[Provided records — start]

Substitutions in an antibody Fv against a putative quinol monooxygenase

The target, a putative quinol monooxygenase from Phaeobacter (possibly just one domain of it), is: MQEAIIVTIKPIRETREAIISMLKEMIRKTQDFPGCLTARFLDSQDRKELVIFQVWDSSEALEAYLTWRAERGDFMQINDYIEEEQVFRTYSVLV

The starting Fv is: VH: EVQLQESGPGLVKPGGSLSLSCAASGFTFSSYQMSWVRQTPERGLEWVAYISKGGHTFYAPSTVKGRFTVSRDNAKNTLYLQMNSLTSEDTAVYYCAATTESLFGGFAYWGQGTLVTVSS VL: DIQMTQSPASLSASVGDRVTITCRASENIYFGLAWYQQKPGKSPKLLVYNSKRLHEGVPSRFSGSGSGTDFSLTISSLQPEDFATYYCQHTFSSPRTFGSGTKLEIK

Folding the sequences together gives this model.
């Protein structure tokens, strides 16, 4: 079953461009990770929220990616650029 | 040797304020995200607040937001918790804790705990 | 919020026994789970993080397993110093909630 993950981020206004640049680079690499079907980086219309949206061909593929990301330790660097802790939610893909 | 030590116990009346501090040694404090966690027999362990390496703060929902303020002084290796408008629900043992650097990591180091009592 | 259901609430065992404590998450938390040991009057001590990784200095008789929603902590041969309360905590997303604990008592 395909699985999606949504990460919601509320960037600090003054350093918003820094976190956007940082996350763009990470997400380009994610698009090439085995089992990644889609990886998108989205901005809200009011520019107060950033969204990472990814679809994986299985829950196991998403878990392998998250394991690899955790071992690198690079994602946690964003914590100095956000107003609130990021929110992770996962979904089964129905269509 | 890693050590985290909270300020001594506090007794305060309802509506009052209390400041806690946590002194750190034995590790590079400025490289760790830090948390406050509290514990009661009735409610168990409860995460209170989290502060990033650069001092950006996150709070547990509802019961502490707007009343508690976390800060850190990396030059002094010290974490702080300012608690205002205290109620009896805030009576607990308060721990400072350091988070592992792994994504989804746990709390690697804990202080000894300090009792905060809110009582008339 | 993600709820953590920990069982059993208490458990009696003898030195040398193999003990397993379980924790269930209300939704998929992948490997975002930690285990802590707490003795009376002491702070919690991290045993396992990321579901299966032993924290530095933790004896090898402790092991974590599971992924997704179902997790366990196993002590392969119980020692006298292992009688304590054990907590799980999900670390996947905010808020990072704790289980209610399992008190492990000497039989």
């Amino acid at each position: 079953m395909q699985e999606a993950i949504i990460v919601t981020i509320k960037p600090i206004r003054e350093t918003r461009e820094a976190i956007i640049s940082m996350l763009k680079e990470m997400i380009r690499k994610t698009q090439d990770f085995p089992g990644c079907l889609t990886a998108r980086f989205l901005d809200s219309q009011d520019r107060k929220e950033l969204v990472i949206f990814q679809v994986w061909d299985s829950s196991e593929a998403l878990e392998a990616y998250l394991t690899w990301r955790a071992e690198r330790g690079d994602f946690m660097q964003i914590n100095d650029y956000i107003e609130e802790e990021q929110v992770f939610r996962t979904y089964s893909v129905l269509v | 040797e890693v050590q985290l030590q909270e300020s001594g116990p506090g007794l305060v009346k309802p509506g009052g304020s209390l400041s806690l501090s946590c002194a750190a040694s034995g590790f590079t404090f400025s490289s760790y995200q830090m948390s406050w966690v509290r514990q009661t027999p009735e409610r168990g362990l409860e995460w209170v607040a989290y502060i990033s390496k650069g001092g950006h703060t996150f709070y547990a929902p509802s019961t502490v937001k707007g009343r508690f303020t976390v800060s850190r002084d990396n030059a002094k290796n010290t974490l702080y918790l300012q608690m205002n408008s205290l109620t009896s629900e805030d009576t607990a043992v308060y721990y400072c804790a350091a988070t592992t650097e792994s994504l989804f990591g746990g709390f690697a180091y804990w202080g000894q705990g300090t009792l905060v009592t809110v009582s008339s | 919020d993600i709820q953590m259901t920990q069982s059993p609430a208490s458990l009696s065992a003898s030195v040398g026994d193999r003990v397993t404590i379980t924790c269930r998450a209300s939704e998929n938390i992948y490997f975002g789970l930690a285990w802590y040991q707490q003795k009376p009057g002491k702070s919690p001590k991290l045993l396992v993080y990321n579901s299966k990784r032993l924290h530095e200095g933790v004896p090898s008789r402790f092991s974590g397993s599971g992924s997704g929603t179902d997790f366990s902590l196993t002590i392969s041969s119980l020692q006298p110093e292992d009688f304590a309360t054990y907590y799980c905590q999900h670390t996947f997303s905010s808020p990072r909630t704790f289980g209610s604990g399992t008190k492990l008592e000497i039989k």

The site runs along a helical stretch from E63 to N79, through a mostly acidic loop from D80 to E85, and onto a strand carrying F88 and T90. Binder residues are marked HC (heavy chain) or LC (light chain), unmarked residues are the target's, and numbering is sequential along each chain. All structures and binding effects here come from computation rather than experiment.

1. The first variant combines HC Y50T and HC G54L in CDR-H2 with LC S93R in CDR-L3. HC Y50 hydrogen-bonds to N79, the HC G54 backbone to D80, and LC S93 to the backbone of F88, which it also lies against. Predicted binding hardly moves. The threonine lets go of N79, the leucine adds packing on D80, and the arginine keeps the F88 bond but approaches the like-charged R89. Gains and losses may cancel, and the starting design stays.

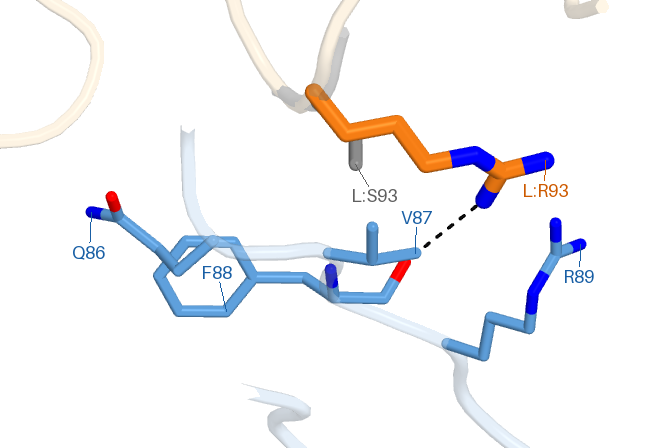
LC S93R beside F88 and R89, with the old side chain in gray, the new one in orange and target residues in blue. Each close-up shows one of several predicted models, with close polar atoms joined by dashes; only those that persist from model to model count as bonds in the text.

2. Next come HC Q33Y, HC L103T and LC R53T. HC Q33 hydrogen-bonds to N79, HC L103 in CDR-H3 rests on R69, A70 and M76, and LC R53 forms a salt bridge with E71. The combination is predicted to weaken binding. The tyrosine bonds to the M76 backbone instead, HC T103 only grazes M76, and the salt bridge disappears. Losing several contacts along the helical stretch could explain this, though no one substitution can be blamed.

[Provided records — finish]

Aim of the exercise:
In the listing above, transcribe exactly the lines from the line containing "The site runs" through the last one, both included, but not the pictures.

Result:
The site runs along a helical stretch from E63 to N79, through a mostly acidic loop from D80 to E85, and onto a strand carrying F88 and T90. Binder residues are marked HC (heavy chain) or LC (light chain), unmarked residues are the target's, and numbering is sequential along each chain. All structures and binding effects here come from computation rather than experiment.

1. The first variant combines HC Y50T and HC G54L in CDR-H2 with LC S93R in CDR-L3. HC Y50 hydrogen-bonds to N79, the HC G54 backbone to D80, and LC S93 to the backbone of F88, which it also lies against. Predicted binding hardly moves. The threonine lets go of N79, the leucine adds packing on D80, and the arginine keeps the F88 bond but approaches the like-charged R89. Gains and losses may cancel, and the starting design stays.

LC S93R beside F88 and R89, with the old side chain in gray, the new one in orange and target residues in blue. Each close-up shows one of several predicted models, with close polar atoms joined by dashes; only those that persist from model to model count as bonds in the text.

2. Next come HC Q33Y, HC L103T and LC R53T. HC Q33 hydrogen-bonds to N79, HC L103 in CDR-H3 rests on R69, A70 and M76, and LC R53 forms a salt bridge with E71. The combination is predicted to weaken binding. The tyrosine bonds to the M76 backbone instead, HC T103 only grazes M76, and the salt bridge disappears. Losing several contacts along the helical stretch could explain this, though no one substitution can be blamed.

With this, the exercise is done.